**WORK INSTRUCTION:** What is the number of lines in the data that include the string "cannot"? Give it by itself.

DATA EXTRACT section start

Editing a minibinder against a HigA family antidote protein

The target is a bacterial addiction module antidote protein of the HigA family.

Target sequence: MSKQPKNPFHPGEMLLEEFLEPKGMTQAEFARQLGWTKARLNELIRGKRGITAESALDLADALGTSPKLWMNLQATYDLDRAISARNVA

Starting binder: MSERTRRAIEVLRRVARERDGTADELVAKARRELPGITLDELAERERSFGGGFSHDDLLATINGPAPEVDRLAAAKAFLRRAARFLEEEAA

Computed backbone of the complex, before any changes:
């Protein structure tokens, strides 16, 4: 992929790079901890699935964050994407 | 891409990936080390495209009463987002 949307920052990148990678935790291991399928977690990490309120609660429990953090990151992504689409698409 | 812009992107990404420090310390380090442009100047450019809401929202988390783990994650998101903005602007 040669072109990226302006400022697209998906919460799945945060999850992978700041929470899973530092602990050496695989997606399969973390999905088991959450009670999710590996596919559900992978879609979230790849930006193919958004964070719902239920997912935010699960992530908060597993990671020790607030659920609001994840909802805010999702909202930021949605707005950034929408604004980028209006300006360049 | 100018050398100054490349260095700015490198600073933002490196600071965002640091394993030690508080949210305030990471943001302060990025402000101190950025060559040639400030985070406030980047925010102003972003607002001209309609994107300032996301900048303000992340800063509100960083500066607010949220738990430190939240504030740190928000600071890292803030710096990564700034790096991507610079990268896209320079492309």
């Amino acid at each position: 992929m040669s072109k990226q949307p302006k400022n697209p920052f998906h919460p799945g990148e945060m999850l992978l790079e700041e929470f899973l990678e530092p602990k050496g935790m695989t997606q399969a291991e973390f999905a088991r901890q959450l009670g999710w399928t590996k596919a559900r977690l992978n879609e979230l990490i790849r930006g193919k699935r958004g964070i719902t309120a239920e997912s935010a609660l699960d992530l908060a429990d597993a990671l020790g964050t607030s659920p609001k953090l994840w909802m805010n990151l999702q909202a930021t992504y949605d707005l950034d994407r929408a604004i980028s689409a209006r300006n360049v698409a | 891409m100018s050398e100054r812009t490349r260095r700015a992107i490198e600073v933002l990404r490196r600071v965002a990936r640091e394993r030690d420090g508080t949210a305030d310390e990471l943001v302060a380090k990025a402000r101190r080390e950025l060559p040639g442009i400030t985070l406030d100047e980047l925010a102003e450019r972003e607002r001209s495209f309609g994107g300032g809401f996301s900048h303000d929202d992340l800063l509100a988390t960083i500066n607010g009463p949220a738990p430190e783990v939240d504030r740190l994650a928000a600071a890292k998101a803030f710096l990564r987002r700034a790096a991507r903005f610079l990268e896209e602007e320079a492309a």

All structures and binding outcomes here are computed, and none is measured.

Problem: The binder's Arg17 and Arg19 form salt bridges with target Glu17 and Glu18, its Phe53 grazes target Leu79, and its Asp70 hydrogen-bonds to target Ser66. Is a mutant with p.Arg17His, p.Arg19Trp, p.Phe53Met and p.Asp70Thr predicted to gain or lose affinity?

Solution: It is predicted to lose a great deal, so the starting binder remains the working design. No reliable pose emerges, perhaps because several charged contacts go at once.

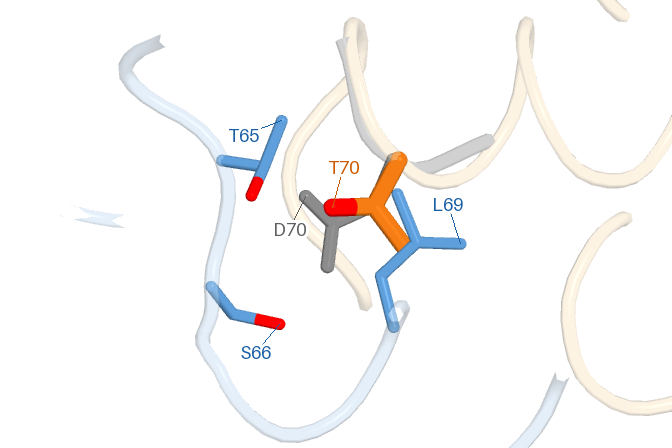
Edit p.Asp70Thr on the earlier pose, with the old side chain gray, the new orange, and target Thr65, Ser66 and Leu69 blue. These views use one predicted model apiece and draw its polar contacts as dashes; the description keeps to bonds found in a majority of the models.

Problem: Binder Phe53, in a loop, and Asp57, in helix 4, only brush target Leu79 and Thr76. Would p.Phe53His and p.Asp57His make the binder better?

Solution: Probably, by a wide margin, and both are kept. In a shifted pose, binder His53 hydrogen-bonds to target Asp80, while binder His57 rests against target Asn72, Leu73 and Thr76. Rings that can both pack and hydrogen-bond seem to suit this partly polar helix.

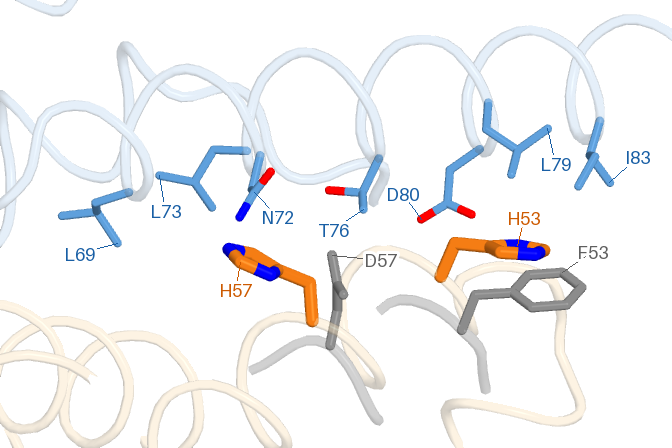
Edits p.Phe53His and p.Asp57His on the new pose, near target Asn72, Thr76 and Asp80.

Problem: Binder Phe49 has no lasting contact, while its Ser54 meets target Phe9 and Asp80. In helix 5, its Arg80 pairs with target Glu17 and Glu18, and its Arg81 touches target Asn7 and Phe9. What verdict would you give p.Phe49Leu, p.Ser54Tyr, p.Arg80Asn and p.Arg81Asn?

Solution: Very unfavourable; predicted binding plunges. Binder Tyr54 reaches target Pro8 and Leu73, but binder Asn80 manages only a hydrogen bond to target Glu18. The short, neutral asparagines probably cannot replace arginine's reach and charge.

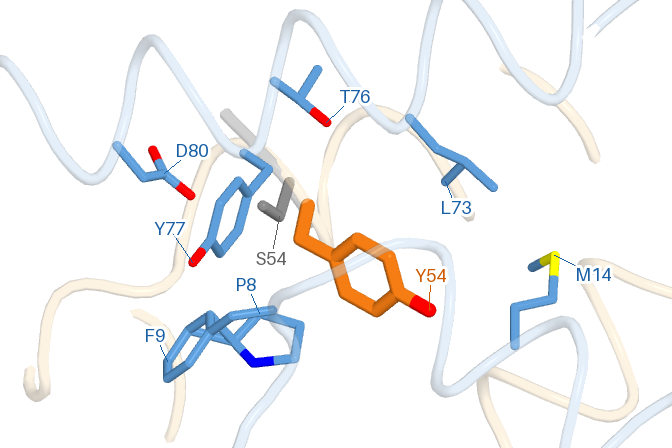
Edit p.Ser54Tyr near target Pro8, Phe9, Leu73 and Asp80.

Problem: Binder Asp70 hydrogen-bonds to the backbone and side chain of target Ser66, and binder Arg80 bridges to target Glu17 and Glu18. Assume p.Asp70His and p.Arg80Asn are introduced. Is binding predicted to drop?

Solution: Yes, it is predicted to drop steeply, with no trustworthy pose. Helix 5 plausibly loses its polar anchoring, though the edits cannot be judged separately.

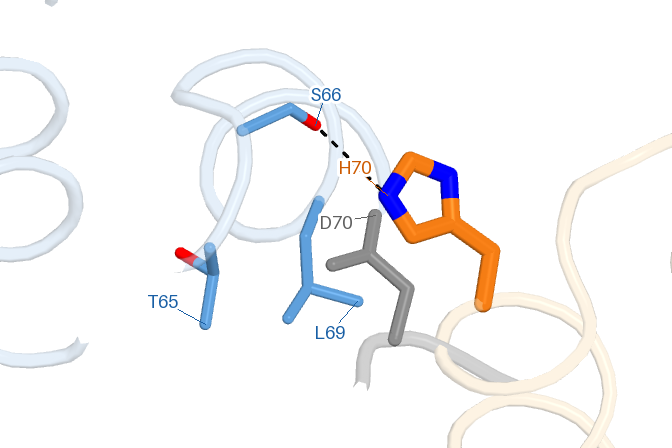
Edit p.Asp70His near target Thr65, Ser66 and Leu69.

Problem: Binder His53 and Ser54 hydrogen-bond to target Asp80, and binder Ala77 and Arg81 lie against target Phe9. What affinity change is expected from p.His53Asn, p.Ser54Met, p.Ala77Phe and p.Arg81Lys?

DATA EXTRACT section end

**RESPONSE FOR THIS EXERCISE:** 2